Items from a data source
============================================================
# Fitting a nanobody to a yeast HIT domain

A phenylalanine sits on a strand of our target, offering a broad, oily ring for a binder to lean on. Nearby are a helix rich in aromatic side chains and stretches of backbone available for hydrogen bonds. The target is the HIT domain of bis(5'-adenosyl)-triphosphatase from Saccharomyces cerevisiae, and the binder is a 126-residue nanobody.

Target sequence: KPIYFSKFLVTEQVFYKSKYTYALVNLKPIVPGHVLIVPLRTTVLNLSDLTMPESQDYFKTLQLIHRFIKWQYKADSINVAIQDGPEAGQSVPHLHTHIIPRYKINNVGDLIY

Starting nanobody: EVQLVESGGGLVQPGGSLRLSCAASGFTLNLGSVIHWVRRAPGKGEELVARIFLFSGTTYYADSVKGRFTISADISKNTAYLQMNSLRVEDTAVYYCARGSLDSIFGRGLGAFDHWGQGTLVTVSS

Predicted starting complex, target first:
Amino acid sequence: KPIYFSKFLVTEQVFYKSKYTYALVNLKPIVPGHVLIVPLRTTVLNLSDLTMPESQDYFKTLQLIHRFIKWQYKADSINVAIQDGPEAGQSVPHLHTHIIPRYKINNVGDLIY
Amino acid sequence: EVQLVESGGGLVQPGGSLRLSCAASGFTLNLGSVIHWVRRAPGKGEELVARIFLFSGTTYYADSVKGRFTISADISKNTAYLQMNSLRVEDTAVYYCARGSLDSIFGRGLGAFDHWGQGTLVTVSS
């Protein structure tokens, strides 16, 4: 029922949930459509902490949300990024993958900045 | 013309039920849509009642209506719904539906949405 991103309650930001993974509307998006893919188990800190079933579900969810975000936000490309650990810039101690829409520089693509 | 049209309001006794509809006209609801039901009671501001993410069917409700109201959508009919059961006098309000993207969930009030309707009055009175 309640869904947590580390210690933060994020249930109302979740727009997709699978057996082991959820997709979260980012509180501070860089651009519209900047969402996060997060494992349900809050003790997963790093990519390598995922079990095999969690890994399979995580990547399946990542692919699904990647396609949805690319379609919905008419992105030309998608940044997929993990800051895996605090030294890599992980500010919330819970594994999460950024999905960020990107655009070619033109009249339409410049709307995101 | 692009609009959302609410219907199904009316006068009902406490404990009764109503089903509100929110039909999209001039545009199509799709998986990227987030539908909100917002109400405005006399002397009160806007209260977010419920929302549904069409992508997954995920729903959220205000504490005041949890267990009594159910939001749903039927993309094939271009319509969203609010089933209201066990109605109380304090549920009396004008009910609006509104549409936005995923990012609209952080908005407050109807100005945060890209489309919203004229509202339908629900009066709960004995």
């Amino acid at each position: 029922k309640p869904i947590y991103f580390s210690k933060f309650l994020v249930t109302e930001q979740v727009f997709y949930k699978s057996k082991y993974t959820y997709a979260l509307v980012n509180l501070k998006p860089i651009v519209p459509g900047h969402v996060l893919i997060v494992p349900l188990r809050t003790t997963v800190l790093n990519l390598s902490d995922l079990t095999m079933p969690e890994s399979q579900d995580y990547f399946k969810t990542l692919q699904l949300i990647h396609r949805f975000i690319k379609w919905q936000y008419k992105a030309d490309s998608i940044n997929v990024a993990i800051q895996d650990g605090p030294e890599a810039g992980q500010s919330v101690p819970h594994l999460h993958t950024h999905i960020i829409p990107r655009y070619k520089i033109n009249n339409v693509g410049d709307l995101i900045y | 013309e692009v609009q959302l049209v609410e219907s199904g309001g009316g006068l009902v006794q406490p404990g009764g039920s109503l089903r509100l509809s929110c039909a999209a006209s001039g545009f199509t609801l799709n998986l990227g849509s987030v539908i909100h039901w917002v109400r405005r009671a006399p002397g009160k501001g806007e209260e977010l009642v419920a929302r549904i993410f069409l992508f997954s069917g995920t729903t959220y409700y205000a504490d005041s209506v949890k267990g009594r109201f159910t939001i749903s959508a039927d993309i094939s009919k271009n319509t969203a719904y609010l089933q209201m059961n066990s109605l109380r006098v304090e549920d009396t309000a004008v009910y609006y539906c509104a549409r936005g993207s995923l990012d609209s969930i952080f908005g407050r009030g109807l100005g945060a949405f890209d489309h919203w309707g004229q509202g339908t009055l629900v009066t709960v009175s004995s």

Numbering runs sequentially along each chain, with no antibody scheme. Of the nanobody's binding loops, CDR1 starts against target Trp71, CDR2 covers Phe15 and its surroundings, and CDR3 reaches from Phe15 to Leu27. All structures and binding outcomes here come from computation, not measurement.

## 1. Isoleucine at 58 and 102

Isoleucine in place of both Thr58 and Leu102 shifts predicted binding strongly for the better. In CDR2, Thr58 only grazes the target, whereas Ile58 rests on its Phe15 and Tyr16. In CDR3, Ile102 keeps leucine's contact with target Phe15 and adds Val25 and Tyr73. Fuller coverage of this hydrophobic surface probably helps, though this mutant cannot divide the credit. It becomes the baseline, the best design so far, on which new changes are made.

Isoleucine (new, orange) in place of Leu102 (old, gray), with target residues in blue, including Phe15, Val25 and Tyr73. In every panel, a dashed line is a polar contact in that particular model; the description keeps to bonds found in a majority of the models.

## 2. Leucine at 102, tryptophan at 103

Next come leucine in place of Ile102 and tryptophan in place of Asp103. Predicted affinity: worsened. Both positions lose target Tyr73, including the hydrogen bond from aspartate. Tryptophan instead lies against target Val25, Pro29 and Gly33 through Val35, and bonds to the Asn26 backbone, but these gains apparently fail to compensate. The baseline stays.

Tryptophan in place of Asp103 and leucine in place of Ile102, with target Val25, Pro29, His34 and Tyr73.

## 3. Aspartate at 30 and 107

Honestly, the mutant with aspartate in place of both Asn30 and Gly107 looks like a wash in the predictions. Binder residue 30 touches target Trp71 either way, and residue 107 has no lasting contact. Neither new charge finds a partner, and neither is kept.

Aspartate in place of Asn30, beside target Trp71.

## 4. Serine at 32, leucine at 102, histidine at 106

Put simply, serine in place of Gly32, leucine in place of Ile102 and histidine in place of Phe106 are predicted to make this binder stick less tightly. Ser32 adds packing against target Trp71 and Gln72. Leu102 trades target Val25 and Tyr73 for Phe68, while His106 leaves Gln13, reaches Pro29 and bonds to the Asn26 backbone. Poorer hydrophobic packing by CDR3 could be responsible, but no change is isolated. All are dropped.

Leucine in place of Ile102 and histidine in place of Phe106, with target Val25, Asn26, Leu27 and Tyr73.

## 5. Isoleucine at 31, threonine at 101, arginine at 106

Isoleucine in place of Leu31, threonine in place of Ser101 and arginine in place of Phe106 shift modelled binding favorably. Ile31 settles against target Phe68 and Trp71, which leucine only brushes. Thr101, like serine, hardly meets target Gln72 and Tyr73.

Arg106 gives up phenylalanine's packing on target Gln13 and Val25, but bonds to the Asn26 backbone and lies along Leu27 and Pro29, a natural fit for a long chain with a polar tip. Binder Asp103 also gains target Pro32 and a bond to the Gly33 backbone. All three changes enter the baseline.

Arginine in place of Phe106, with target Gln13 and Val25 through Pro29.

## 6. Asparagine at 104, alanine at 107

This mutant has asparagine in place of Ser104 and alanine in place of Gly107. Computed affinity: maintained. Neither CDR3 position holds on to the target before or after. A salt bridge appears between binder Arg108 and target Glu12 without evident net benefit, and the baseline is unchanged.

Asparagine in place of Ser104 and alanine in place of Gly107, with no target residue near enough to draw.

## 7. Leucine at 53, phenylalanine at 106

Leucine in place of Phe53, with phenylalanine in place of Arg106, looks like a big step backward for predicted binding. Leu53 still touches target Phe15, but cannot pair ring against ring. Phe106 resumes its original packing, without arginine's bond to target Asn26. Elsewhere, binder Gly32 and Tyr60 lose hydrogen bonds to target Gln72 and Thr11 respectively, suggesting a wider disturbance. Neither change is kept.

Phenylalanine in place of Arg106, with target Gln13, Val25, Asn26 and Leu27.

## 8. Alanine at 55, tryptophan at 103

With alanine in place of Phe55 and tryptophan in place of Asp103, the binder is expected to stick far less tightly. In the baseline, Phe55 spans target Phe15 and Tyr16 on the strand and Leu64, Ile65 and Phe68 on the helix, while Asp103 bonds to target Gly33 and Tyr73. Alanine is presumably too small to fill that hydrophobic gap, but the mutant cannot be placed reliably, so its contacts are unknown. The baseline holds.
============================================================
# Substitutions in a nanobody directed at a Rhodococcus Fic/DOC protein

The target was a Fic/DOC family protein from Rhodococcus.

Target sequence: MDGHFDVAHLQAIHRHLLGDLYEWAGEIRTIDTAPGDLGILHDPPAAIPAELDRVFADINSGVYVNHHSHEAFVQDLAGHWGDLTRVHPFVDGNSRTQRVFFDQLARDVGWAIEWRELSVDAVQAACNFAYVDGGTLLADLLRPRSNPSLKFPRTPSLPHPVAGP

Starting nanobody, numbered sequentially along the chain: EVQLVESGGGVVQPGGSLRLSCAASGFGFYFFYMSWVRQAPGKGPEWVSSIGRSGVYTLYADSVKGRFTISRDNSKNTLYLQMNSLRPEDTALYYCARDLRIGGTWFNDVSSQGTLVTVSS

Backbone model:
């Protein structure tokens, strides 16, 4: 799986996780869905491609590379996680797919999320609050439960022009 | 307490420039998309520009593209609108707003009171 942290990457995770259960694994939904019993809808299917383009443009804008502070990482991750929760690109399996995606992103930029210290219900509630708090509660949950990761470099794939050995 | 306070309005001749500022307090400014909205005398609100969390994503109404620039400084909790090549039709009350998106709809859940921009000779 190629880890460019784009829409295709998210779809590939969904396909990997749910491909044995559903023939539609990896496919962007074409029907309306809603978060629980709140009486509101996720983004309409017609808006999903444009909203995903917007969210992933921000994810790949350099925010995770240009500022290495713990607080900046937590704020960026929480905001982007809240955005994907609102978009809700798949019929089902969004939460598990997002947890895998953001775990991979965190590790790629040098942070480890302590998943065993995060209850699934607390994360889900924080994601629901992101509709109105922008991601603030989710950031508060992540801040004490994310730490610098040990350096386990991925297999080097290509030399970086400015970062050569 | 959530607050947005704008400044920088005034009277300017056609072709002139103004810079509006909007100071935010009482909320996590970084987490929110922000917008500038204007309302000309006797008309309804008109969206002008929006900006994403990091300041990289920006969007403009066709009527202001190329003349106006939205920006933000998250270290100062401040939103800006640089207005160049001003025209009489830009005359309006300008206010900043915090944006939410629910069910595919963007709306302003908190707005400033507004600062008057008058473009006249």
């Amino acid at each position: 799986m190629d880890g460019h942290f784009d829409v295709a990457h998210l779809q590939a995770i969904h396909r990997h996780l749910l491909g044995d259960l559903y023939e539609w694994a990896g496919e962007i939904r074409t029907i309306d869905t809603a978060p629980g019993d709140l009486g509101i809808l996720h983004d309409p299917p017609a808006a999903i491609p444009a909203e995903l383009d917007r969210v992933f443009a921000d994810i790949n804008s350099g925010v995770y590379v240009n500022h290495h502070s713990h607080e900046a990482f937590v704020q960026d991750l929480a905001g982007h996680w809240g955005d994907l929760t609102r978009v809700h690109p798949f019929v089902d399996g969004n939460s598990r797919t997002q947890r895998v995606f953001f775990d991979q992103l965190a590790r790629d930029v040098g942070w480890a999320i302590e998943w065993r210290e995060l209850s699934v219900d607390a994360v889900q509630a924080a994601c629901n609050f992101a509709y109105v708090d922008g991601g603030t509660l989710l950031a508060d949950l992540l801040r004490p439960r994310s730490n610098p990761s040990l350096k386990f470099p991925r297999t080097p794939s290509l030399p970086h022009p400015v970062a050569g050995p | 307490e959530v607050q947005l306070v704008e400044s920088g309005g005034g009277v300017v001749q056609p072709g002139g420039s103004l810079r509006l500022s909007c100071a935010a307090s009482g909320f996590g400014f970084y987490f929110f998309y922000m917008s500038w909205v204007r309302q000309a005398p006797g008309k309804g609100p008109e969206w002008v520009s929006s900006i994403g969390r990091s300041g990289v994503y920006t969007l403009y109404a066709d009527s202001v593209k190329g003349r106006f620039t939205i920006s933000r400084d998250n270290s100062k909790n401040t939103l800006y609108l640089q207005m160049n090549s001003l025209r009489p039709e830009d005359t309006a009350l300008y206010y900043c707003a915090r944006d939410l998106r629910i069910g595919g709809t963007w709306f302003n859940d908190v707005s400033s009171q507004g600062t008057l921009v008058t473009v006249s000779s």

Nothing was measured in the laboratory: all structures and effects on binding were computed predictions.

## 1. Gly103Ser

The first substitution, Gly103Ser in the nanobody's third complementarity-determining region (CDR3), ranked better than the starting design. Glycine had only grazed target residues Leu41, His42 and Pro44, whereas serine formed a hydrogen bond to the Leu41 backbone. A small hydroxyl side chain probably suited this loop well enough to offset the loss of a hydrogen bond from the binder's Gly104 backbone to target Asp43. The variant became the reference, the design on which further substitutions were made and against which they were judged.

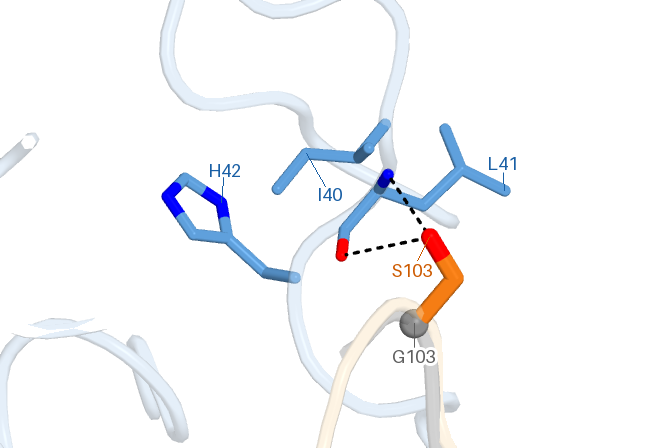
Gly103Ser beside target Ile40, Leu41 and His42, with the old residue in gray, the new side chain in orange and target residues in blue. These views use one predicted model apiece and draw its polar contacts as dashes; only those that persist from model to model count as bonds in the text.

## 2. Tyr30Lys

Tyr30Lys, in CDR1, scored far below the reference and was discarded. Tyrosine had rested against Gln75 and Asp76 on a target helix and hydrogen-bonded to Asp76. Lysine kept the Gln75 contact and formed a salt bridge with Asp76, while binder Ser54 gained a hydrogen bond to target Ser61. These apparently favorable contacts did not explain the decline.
============================================================
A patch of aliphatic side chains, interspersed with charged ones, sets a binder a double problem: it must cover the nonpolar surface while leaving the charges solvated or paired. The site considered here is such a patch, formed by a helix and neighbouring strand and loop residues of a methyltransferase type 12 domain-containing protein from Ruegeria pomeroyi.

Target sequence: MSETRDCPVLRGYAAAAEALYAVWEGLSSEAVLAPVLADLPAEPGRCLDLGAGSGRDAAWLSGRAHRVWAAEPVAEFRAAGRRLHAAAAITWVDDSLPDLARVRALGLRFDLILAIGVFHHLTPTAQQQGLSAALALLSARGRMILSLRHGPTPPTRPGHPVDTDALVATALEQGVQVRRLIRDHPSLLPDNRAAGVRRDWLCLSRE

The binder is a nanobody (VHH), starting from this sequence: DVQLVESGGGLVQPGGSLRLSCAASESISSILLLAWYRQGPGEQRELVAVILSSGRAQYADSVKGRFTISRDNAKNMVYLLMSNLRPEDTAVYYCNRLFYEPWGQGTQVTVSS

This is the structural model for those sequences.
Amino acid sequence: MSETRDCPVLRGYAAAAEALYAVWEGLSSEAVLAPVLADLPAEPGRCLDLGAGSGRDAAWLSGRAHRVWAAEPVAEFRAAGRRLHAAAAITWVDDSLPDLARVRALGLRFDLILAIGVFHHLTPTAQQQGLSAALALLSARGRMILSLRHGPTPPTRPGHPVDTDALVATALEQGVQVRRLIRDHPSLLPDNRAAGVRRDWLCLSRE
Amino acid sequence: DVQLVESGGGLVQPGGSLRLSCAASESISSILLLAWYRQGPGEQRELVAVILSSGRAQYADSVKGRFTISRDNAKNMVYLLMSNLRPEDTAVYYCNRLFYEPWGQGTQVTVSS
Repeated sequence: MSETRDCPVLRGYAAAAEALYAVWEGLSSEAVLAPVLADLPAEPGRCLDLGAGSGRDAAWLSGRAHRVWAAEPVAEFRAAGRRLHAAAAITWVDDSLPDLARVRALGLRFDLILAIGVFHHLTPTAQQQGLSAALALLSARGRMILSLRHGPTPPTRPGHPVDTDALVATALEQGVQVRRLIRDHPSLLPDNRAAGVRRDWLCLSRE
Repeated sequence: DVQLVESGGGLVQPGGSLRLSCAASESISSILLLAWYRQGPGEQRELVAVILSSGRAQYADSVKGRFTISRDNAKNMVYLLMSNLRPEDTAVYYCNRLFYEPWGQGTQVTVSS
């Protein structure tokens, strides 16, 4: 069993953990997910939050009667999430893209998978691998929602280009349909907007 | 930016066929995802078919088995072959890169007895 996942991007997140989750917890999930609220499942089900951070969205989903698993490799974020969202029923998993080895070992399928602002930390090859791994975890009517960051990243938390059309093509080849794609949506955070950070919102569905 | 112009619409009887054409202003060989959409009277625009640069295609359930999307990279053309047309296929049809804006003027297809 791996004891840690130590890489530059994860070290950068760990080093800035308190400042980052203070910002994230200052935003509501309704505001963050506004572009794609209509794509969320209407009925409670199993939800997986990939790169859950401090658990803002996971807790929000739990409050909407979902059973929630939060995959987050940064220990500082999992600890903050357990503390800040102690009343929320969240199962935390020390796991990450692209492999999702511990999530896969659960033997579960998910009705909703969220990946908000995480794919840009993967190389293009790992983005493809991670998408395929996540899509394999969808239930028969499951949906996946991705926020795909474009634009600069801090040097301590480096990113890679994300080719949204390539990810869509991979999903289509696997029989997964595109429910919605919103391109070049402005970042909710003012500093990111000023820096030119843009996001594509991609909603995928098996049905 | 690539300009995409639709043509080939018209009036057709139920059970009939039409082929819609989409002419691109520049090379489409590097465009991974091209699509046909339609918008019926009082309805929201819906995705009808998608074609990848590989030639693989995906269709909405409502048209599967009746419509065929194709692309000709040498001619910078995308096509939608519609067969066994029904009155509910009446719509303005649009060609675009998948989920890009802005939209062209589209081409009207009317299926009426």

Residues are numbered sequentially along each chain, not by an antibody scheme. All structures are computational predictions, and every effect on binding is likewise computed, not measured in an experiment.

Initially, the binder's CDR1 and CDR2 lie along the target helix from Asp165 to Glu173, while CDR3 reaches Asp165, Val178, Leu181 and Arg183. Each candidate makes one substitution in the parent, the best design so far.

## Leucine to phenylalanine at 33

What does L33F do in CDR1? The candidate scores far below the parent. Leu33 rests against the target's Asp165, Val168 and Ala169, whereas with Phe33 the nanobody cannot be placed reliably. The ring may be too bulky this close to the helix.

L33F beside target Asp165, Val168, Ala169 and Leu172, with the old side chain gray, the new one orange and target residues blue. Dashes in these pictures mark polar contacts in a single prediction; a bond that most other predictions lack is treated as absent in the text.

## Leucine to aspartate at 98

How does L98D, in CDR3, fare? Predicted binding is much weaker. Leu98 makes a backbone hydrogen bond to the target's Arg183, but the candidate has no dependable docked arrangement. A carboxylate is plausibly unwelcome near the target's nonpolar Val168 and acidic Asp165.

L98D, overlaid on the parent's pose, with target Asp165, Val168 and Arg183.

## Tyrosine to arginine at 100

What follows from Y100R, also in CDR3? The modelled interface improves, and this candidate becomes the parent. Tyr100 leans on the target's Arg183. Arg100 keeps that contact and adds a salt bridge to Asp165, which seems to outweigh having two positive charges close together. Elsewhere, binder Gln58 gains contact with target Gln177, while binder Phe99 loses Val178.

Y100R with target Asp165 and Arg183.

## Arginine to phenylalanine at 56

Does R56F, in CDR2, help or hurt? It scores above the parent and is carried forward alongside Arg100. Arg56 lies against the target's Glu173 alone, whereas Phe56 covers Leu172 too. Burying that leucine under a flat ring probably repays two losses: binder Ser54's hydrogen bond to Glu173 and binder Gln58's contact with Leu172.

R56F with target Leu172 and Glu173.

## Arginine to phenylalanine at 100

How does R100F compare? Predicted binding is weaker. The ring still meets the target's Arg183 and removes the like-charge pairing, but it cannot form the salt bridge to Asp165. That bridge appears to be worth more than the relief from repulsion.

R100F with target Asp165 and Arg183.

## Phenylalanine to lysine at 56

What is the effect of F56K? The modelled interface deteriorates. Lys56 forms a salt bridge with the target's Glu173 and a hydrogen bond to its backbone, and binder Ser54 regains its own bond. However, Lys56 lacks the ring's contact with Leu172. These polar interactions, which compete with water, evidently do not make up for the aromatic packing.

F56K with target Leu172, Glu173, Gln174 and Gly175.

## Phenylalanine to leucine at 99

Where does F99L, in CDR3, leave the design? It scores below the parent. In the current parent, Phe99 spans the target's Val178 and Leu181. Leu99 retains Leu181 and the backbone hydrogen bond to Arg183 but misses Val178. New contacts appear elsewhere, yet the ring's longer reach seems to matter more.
============================================================
_Your objective:_ Copy out each line of the data that includes the string "meets".

_Answer box:_
Isoleucine in place of Leu31, threonine in place of Ser101 and arginine in place of Phe106 shift modelled binding favorably. Ile31 settles against target Phe68 and Trp71, which leucine only brushes. Thr101, like serine, hardly meets target Gln72 and Tyr73.
How does R100F compare? Predicted binding is weaker. The ring still meets the target's Arg183 and removes the like-charge pairing, but it cannot form the salt bridge to Asp165. That bridge appears to be worth more than the relief from repulsion.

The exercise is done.